The award for slimiest sports tradition goes to fans of the Detroit Red Wings. They often throw cooked octopuses onto the ice for good luck.
The custom dates back to 1952 when the team needed eight wins to take home hockey’s biggest prize—the Stanley Cup. Two brothers who owned a fish market threw an octopus onto the rink during a game. They thought the cephalopod’s eight arms made it a great good-luck charm. When the team won the championship, the idea that the animals could secure a win stuck.
Octopuses’ arms are amazing.

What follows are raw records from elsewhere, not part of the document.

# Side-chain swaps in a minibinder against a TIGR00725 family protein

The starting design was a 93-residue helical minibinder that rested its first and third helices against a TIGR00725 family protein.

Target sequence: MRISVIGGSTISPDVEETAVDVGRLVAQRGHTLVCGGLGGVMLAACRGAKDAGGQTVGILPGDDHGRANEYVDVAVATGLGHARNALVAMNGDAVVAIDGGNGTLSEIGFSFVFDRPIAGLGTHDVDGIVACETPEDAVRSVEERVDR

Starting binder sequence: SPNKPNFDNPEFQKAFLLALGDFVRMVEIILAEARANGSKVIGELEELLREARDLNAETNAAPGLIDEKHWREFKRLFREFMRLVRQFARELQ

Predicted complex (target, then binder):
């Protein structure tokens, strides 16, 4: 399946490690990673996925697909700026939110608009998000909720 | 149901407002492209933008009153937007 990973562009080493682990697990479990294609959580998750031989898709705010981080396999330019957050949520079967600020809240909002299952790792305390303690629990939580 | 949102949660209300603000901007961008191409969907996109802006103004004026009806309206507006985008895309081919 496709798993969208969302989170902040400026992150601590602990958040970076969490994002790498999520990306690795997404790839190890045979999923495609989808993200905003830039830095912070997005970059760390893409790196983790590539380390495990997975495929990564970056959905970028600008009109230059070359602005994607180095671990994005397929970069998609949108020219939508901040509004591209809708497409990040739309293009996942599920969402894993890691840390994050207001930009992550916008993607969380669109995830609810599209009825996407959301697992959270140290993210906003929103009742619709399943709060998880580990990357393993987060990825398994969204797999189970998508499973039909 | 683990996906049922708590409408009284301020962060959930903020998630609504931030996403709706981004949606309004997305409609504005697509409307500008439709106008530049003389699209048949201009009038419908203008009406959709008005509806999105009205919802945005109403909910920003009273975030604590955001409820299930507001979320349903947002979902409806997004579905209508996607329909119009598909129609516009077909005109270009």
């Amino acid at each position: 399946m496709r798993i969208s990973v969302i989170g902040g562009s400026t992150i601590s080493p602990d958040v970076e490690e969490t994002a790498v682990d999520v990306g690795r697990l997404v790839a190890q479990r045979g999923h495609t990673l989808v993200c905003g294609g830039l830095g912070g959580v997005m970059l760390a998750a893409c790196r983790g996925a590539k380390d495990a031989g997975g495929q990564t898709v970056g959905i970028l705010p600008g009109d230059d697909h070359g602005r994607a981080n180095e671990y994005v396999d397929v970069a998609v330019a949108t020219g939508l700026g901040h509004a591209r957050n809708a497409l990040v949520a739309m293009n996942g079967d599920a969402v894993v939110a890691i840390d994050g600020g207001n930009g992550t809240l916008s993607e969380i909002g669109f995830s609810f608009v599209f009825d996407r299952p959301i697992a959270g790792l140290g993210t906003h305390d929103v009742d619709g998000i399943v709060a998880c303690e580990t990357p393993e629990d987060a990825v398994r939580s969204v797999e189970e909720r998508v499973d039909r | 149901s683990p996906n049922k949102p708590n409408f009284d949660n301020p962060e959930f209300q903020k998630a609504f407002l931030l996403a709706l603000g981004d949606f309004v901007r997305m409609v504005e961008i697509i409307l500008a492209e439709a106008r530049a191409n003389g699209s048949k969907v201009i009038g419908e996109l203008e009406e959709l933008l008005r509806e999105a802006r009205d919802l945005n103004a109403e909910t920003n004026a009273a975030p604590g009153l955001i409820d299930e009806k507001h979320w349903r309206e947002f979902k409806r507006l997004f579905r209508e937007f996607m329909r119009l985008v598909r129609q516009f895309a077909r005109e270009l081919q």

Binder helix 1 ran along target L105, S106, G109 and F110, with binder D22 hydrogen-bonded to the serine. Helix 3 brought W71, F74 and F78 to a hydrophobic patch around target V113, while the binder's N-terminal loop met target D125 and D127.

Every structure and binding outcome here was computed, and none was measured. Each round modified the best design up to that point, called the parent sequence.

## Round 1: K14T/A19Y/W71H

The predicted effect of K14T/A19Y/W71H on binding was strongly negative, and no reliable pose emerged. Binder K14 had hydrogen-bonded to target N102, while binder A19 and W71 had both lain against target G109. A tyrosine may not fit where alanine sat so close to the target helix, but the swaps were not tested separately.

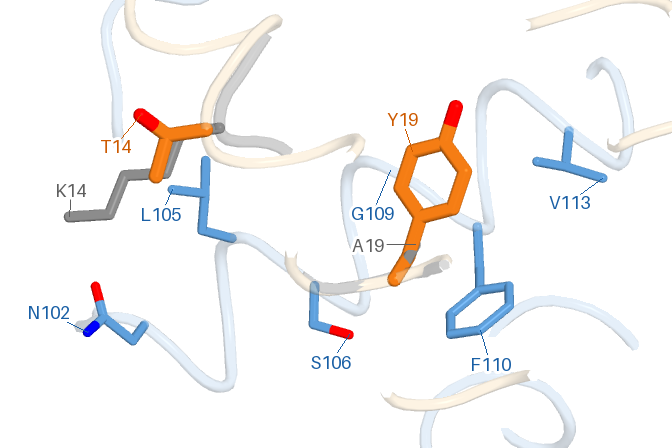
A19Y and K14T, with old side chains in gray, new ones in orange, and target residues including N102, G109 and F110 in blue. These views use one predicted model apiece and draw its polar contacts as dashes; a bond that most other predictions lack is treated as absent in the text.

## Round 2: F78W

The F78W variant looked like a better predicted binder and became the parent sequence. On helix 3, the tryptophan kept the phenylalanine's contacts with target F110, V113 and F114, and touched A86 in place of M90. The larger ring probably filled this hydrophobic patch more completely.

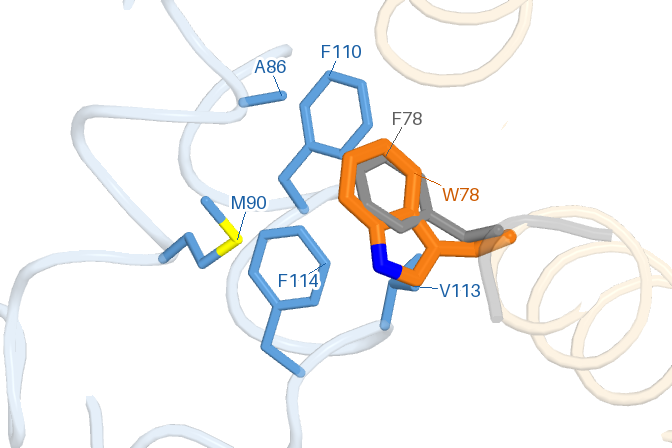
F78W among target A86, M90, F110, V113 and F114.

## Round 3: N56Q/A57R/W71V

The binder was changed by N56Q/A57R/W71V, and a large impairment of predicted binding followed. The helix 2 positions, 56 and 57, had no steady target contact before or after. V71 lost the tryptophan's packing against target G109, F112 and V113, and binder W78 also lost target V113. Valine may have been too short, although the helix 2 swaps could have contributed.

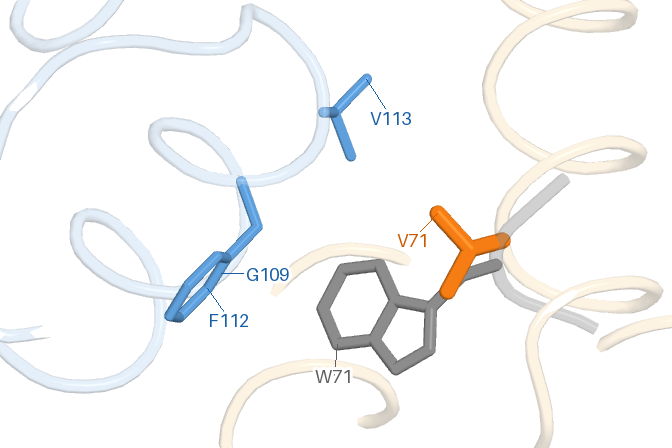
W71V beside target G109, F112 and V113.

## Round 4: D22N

Each appendage is covered with hundreds of suckers that can latch onto surfaces, feel, and taste. Each arm even has a miniature brain at its base. This allows the limbs to operate independently, says Alicia Bitondo, who works at the Monterey Bay Aquarium in California. And if an octopus ever loses an arm when tangling with a predator, it will grow back.
Octopuses lack bones. Instead, they rely on a flexible hydrostatic skeleton, which uses internal fluid pressure, to prop themselves up and give their arms strength. That’s why in an octopus’s natural ocean habitat, its body holds it shape. But out of the water—like on a hockey rink—it’s a floppy blob.
Even though the National Hockey League has banned throwing things, including octopuses, onto the ice, that hasn’t deterred Red Wings fans. There’s no sign their cephalopodtossing tradition will stop anytime soon.